A pilot project will also allow you to take stock of your current infrastructure to see what steps you might need to take to transition to an electric fleet, including:
- whether you have space to install charging infrastructure
- whether you will need to upgrade your electrical capacity for greater demand
4. Invest in the right charging infrastructure
Buying and installing the charging infrastructure for an electrified fleet can be one of the biggest investments you make. Groves suggests installing all chargers at once—or at least roughing in the infrastructure for the entire fleet—to reduce the costs of bringing an electrical contractor in multiple times.
There are three different types of EV chargers. The higher the level of charging, the more power delivered to the vehicle and the faster the charge.
- Level 1 charging uses a common 120-volt household electrical outlet. All EVs or plug-in hybrids can be charged with this type of charger. However, Level 1 is the slowest way to charge an EV. Typically, it takes about 20 hours to charge a battery enough to go 200 kilometres.
- Level 2 chargers are plugged into a 240-volt outlet and require a slightly more complicated setup. These chargers allow you to charge your EV up to 10 times faster than a Level 1 charger.
- Level 3 chargers, or direct current fast charging (DCFC) stations, are considerably more powerful than Level 1 or 2 stations, so they can charge an EV much more quickly. It usually takes about 30 minutes to charge a battery from zero to 80 percent. Although all EVs can be charged with Level 1 and 2 stations, only some models can use Level 3 chargers.
At a glance: Comparison of charging levels
|Level 1||Level 2||Level 3 (Fast Charge)|
|Voltage||120V||208V or 240V||400V to 800V|
|Maximum output||1.9kW||19.2kW||150kW to 350kW|
|Charging time (for a completely discharged 16-kWh battery)||Around 8 hours||Around 2 hours||20 to 35 minutes for 80% charge|
|Connector||SAE J1772/Tesl||SAE J1772/Tesla||SAE/CCS/CHAdeMO/ Tesla Supercharger|
|Most commonly used||At home||At home and at work||At work (useful for scenarios where time or parking capacity is limited|
|Cost of installation||Least costly to install||Costly, but note that most federal and provincial incentives require at least a Level 2 charging speed||Most expensive to install|
Because higher-powered chargers pull large amounts of electricity from the grid in short amounts of time, they will cost you more in power. That’s why Pascalon suggests businesses aim to charge their vehicles as slowly as possible while still meeting their on-the-road needs.
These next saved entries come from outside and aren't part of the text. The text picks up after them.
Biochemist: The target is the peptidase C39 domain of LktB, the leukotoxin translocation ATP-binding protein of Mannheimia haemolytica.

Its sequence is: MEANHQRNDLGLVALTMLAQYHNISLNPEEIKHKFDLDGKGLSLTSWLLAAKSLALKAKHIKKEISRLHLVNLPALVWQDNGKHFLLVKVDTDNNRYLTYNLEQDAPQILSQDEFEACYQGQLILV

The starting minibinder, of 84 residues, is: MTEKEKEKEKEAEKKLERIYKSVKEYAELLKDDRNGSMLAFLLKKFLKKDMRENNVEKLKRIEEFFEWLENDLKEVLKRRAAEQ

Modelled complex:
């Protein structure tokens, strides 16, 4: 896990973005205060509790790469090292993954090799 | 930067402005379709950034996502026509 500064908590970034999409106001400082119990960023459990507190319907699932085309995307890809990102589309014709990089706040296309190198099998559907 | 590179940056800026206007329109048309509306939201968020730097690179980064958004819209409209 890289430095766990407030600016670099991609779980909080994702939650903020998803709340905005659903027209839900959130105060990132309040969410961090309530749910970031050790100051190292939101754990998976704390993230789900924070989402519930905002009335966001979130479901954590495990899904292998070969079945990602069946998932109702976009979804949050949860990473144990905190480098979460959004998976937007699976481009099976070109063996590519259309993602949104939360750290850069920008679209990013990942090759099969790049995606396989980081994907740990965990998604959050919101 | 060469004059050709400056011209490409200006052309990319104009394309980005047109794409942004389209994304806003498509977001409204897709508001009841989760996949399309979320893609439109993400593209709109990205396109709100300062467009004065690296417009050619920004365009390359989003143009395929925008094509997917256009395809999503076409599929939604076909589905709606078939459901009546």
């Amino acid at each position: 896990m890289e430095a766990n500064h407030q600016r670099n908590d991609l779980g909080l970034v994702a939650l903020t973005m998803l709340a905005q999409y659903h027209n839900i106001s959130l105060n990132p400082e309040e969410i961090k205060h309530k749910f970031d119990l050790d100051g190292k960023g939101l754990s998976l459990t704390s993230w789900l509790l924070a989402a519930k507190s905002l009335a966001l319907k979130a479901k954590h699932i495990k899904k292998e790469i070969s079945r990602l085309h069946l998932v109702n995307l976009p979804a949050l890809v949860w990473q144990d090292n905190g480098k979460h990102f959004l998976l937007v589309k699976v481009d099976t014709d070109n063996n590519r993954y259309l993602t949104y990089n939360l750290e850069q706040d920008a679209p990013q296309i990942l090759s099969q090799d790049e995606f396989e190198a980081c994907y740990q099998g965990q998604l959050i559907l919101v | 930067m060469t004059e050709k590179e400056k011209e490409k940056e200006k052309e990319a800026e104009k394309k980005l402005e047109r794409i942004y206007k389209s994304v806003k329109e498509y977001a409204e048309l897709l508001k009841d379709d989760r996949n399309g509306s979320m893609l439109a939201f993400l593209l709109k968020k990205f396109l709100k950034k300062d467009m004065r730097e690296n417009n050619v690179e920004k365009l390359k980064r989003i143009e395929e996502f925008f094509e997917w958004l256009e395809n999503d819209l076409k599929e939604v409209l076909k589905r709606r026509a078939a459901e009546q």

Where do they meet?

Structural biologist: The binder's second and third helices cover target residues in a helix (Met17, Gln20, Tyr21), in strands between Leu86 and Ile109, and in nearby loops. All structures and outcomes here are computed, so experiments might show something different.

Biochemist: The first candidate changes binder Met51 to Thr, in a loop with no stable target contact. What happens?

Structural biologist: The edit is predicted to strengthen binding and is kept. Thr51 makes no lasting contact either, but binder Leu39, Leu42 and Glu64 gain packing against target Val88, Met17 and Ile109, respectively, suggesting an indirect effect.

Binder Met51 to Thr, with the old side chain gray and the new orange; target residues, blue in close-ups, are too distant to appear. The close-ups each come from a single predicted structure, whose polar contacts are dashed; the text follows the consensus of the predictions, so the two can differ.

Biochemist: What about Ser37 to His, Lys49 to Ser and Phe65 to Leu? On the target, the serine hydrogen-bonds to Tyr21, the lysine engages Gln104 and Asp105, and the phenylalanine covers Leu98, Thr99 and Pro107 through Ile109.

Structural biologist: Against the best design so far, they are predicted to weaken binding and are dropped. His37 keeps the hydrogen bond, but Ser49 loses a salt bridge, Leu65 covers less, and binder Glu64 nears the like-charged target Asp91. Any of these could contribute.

Once you’ve determined the type and number of chargers you will need, contact your electrical contractor and utility to get answers to important questions like:
- where the power source is located
- whether your current power supply will meet your needs
- whether you have the capacity to increase your power supply if it becomes necessary
5. Educate your employees
Chances are many of your drivers will have never operated an EV, so getting them on board is critical. First, make sure they understand the benefits EVs offer. Next, provide them with training on things like:
- how to charge vehicles efficiently
- how to maximize range by reducing power consumption
- how to increase regenerative braking and one-pedal driving
- the importance of slow acceleration and moderate highway speeds
This training is critical to your transition’s success and will support the necessary culture shift.
“A few months in, we often see the most skeptical of drivers become the most ardent supporters,” says Pascalon.
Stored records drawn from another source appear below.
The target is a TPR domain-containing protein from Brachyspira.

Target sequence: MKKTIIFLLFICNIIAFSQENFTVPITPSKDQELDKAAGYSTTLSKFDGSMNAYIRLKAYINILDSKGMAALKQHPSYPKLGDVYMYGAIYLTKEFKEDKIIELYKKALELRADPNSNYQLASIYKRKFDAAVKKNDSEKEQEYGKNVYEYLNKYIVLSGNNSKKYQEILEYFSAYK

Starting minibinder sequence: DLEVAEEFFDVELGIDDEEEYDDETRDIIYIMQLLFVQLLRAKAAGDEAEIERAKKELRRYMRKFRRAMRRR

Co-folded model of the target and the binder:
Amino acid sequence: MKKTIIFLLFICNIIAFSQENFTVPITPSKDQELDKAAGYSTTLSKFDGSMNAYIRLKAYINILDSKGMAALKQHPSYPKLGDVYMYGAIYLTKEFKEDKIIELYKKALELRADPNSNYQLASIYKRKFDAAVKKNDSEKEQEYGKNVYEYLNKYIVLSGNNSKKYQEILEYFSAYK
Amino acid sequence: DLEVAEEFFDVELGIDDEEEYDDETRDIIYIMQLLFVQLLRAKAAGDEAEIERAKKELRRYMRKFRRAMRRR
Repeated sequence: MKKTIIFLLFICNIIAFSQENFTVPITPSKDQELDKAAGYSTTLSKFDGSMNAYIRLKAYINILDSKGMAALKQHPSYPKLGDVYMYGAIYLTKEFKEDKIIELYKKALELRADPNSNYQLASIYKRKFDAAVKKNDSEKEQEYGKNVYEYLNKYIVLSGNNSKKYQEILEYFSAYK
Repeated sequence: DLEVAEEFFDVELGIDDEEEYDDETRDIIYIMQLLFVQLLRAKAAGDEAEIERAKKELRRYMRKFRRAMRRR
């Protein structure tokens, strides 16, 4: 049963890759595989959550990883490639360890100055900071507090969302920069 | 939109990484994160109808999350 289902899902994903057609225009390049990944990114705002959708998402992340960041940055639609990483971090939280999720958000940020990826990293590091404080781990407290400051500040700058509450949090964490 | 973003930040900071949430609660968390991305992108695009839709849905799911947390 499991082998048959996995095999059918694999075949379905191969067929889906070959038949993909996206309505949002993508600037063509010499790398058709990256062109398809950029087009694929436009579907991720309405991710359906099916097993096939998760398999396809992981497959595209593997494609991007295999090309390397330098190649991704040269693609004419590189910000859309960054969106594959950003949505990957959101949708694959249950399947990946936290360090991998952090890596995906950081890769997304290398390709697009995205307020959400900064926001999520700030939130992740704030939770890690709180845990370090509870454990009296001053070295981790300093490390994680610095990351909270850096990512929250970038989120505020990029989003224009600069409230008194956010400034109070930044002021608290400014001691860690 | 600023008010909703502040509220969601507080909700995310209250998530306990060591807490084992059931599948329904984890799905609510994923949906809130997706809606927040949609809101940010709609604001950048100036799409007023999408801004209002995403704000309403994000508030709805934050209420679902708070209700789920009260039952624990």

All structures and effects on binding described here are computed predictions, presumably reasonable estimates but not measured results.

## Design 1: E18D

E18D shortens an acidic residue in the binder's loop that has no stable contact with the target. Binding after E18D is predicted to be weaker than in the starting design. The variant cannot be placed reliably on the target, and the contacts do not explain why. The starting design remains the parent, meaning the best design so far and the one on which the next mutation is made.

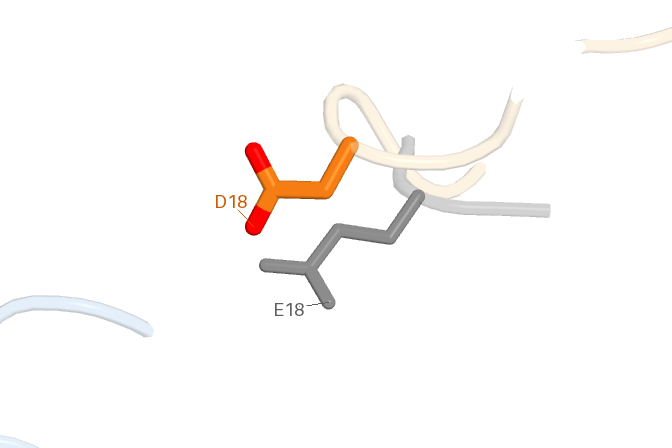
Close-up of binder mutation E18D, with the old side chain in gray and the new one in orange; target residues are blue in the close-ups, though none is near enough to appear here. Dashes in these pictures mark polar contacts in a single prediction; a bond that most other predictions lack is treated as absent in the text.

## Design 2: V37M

6. Monitor and measure progress
After the pilot program is completed and you have begun the transition to a fully electric fleet, continue to monitor your fleet’s performance and emission reductions.
Is your new electric fleet meeting the goals you set out in the beginning? If not, tweak the plan. While switching to an EV fleet takes planning, investments and staff buy-in, the rewards can be long-lasting.
“An electrification project is a chance to stop and question your operations to find efficiencies,” says Pascalon. Done right, it can save you money and help you cut
down on direct greenhouse gas emissions—and that’s a win for both your business and the environment.